TASK DETAILS: Once the lines below holding the string "helix" are counted, give that number alone.

START MATERIAL FOR THIS TASK

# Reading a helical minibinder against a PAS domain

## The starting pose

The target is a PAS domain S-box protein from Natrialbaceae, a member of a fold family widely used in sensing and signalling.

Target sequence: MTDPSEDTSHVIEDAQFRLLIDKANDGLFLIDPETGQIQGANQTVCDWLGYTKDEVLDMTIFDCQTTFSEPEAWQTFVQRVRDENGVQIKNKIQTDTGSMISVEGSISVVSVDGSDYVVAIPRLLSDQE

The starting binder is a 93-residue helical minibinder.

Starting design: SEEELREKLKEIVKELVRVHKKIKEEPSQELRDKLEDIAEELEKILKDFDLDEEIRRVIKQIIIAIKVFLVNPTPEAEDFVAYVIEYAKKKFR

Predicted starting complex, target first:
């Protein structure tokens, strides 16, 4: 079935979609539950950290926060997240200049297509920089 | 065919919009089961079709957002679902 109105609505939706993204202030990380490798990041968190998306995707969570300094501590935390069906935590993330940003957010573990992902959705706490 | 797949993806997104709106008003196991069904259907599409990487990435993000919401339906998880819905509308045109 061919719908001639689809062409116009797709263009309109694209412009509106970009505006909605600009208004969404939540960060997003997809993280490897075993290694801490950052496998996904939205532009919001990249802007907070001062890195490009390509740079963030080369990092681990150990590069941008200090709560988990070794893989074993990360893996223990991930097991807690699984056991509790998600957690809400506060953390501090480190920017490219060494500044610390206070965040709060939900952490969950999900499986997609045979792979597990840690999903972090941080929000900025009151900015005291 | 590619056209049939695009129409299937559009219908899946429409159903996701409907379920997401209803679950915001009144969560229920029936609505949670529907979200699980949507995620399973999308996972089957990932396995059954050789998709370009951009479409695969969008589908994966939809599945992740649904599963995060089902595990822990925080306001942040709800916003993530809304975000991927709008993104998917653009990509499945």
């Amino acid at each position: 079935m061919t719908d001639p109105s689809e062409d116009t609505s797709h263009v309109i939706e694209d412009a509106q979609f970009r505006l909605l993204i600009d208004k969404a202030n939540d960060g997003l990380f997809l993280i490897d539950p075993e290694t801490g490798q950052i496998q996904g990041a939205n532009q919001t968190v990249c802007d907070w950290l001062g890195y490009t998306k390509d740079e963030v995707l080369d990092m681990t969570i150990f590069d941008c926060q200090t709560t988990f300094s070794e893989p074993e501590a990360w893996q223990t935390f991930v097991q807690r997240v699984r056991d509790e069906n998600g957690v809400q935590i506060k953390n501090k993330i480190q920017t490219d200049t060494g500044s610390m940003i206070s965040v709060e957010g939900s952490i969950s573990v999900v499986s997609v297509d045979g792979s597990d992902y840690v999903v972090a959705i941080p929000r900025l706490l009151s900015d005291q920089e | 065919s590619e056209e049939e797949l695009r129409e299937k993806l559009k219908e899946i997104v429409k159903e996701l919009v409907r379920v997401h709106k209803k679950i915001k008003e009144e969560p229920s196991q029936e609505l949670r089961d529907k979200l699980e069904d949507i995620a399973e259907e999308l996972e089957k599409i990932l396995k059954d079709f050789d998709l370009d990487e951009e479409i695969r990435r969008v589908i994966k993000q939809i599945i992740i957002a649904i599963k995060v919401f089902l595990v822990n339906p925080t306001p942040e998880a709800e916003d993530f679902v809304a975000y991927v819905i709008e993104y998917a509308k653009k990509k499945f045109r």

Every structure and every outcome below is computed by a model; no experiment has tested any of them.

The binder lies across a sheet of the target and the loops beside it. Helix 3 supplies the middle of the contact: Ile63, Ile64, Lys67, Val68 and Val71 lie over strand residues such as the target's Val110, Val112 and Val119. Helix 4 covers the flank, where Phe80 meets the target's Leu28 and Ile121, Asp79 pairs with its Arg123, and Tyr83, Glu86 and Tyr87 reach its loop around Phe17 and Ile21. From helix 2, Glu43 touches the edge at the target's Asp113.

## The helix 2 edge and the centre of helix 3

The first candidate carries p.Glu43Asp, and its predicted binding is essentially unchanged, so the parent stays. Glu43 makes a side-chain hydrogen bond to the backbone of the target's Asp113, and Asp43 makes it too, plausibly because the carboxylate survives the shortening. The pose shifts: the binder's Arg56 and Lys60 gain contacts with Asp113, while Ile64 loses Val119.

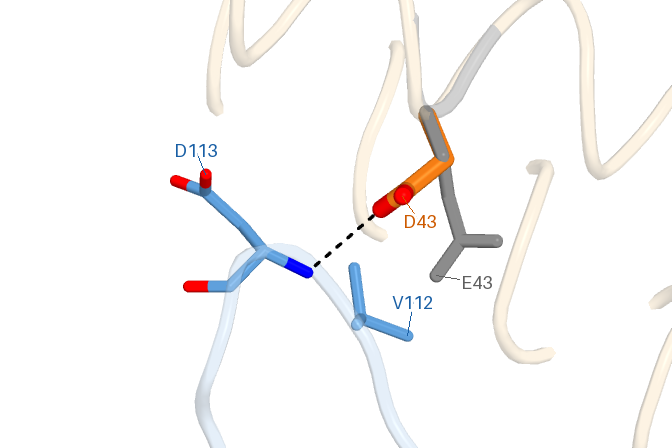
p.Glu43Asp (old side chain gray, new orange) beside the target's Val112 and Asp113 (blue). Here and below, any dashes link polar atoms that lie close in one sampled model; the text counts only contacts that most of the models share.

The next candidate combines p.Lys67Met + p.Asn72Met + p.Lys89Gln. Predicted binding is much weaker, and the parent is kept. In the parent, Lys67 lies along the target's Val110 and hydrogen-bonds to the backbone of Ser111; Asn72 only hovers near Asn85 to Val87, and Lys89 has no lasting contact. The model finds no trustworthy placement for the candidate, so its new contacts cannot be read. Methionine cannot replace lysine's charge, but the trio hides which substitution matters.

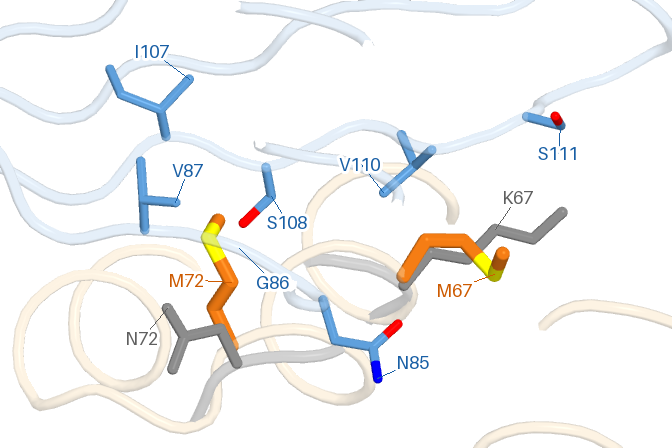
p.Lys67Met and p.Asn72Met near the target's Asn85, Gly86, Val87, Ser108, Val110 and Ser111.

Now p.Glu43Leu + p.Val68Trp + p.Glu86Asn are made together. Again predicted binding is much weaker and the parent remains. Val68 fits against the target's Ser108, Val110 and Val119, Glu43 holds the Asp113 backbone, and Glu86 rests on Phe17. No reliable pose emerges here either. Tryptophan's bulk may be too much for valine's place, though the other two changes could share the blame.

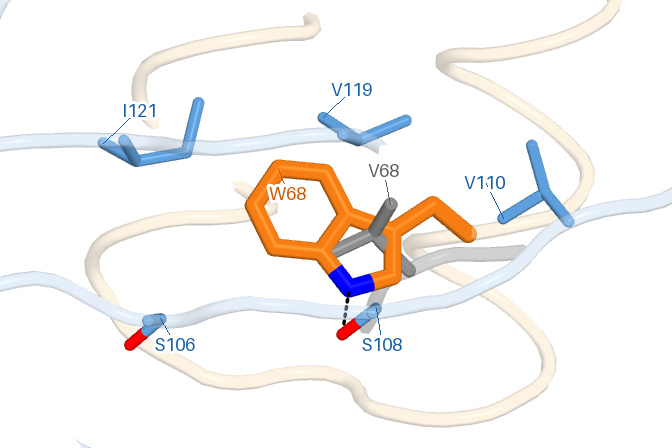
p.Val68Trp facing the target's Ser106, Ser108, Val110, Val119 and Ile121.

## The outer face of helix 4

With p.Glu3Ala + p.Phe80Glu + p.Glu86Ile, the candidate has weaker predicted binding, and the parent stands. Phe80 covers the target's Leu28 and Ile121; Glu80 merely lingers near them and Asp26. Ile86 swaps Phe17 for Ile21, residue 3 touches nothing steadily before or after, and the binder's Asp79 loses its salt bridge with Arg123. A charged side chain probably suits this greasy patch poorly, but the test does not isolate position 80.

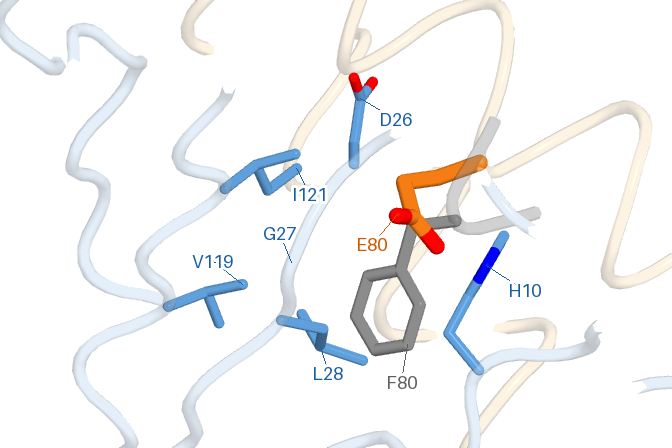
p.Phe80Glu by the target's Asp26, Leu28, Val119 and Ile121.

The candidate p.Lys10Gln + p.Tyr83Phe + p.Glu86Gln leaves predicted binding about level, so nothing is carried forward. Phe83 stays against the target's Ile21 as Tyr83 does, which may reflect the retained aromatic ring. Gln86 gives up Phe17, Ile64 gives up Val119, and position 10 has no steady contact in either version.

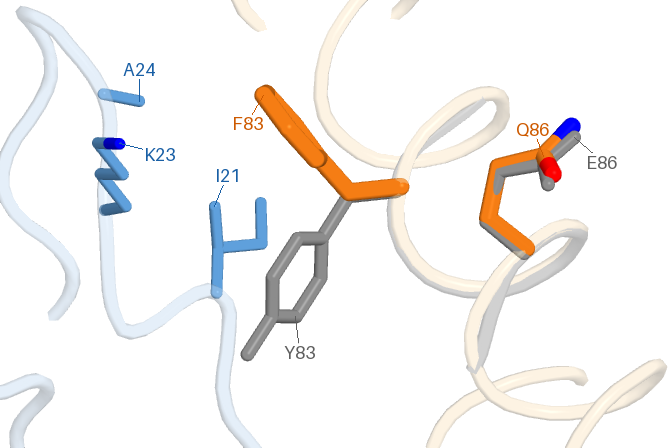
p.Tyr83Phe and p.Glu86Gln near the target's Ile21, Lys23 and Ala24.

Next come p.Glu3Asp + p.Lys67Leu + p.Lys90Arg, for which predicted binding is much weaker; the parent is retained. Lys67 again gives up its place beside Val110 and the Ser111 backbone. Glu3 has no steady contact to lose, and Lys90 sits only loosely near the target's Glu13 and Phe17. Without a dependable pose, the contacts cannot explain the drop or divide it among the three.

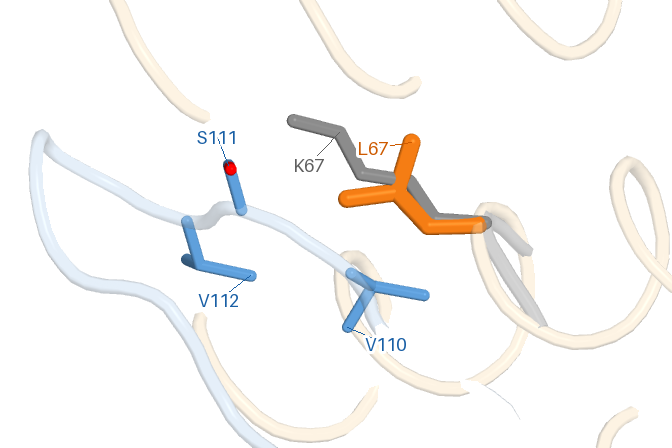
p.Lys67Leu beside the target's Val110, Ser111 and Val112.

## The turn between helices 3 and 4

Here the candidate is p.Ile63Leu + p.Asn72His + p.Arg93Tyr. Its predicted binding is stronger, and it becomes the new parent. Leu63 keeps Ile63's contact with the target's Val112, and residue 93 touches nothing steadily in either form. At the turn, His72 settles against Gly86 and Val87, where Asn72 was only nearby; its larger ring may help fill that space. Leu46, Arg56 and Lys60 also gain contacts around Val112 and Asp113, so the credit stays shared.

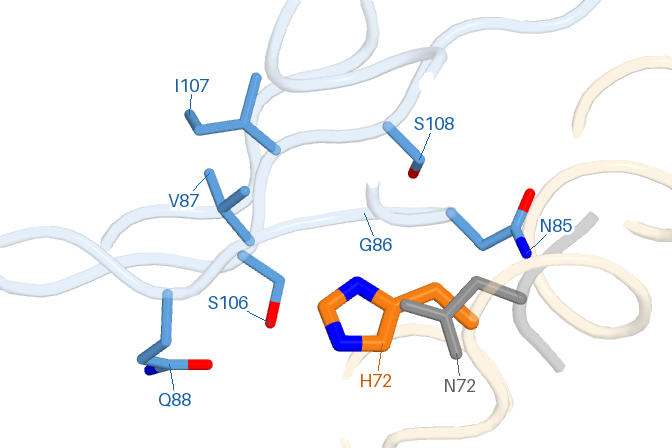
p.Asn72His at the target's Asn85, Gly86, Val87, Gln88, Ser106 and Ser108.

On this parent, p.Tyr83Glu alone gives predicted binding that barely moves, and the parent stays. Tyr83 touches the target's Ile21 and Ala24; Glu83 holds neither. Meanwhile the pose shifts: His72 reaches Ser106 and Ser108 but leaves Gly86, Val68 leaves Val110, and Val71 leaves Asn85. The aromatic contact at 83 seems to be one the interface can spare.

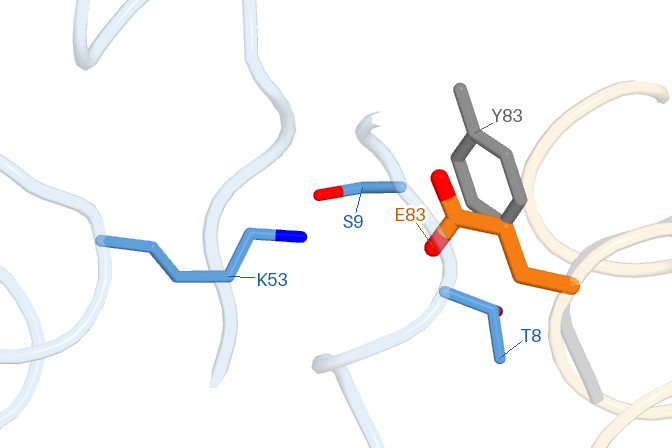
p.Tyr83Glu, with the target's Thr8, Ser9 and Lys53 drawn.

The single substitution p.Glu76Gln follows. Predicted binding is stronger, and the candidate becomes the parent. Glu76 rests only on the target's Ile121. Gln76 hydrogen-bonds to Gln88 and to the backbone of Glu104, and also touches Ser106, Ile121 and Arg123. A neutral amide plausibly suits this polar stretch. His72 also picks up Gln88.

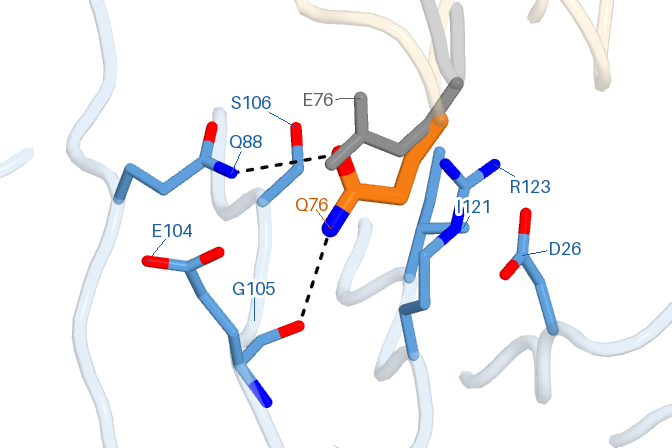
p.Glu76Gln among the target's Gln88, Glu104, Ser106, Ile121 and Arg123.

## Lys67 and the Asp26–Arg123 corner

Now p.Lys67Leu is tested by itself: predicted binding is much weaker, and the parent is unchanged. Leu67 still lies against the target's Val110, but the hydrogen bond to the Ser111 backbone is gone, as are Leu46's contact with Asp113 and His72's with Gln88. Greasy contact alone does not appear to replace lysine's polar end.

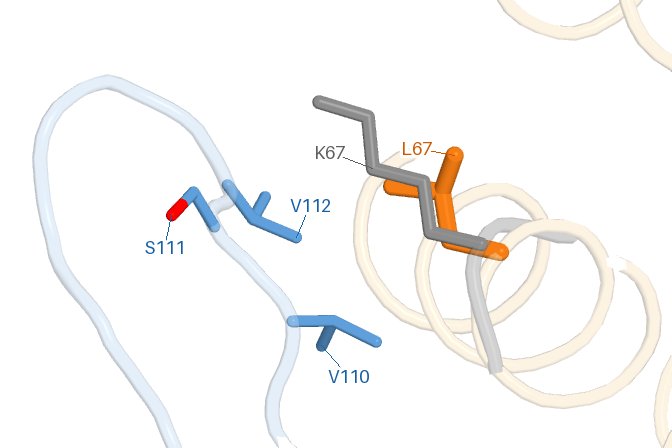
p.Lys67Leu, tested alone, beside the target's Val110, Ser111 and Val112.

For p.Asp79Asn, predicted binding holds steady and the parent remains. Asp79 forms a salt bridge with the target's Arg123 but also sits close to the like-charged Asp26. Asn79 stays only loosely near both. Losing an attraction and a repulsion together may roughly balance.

END MATERIAL FOR THIS TASK

SOLUTION TO THIS PROBLEM: 3